Irrigation Management, Institutions and Local Livelihood Adaptation on Usangu Plains, Tanzania

Irrigation Management, Institutions and Local Livelihood Adaptation on Usangu Plains, Tanzania

This paper studies the evolution of irrigation water management in Usangu Plains and evaluates present irrigation schemes using Ostrom’s design principles for long-enduring common pool resources (CPR) and their influence on farmers’ livelihood. Three types of schemes were identified for comparative analysis. These types include traditional, improved and formally improved irrigation schemes. The results of a survey and participatory assessments using both qualitative and quantitative approaches reveal that household incomes are heavily agricultural based (90% income share) and largely determined by the availability of water, land and the access to other farm inputs.
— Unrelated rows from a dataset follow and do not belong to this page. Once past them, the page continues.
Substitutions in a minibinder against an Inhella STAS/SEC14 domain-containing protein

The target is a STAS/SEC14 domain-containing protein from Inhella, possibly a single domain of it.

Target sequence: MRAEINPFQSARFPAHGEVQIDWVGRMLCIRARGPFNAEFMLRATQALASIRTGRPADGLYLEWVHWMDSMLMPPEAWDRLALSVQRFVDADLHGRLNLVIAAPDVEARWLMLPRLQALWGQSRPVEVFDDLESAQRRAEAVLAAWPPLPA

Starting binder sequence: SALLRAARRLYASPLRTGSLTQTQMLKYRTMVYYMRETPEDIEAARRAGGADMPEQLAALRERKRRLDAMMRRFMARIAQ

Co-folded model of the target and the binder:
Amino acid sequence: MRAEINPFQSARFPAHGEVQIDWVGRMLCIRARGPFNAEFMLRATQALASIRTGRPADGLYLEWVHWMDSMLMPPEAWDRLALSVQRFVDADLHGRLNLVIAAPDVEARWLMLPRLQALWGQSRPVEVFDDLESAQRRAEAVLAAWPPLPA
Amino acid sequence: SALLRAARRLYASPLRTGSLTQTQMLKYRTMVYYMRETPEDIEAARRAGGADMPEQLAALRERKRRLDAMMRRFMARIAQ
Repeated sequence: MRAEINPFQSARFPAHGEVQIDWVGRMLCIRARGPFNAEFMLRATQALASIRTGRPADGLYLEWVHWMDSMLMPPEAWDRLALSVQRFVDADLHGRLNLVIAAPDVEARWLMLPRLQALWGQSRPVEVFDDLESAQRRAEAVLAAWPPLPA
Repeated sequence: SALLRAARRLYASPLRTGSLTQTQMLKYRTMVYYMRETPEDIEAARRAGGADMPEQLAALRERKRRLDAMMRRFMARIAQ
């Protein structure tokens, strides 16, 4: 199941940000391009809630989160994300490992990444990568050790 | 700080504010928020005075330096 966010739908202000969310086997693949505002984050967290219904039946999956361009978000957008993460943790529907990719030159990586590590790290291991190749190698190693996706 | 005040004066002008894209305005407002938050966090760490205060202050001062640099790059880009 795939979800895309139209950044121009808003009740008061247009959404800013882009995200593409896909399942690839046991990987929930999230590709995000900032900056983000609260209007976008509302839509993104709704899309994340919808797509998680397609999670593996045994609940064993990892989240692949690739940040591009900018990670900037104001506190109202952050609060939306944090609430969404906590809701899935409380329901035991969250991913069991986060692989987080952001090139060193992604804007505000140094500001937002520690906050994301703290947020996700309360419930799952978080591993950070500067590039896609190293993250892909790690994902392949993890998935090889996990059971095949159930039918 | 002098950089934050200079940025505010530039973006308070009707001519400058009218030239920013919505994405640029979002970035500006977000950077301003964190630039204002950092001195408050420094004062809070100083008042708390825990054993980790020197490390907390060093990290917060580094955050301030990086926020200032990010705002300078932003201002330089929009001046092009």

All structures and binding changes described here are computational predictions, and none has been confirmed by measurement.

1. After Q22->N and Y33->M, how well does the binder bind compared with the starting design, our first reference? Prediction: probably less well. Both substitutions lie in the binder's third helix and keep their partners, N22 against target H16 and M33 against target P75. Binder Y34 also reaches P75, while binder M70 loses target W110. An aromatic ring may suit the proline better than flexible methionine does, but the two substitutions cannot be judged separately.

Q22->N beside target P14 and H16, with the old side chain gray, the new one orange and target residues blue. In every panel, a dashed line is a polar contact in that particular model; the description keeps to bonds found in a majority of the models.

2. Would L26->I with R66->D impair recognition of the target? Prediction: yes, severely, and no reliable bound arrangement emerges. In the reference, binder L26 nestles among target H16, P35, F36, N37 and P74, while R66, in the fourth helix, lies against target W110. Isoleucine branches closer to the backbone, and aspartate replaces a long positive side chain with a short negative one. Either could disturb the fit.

There are differences in farmers’ incomes in relation to schemes. We find that traditional scheme farmers are poorer. Improved management do depend on schemes’ ability to organise, the willingness to change, and how institutions are crafted in relation to their needs. Households in the schemes with high level of accordance with Ostrom’s design principles report better access to water and higher income security. Farmers’ perceptions of new and more formalised institutions are positive, but in practice, many still rely on traditional ways of organisation and interaction. We do not see that there is a consistent contradiction between formal and informal, embedded social institutions, but we think that institutional transformation is better described as an evolutionary process of change where they co-exist, partly as complimentary or overlapping entities but also partly in conflict over certain issues. Public policies and formal and informal institutional frameworks have evolved over time in rather un-coordinated and often contradicting manners. In future policy-making, more attention should be put on developing a more coherent institutional architecture where room is made for both formal organisation and institutions while still utilizing and emphasising local and informal existing social institutional attitudes, values and norms.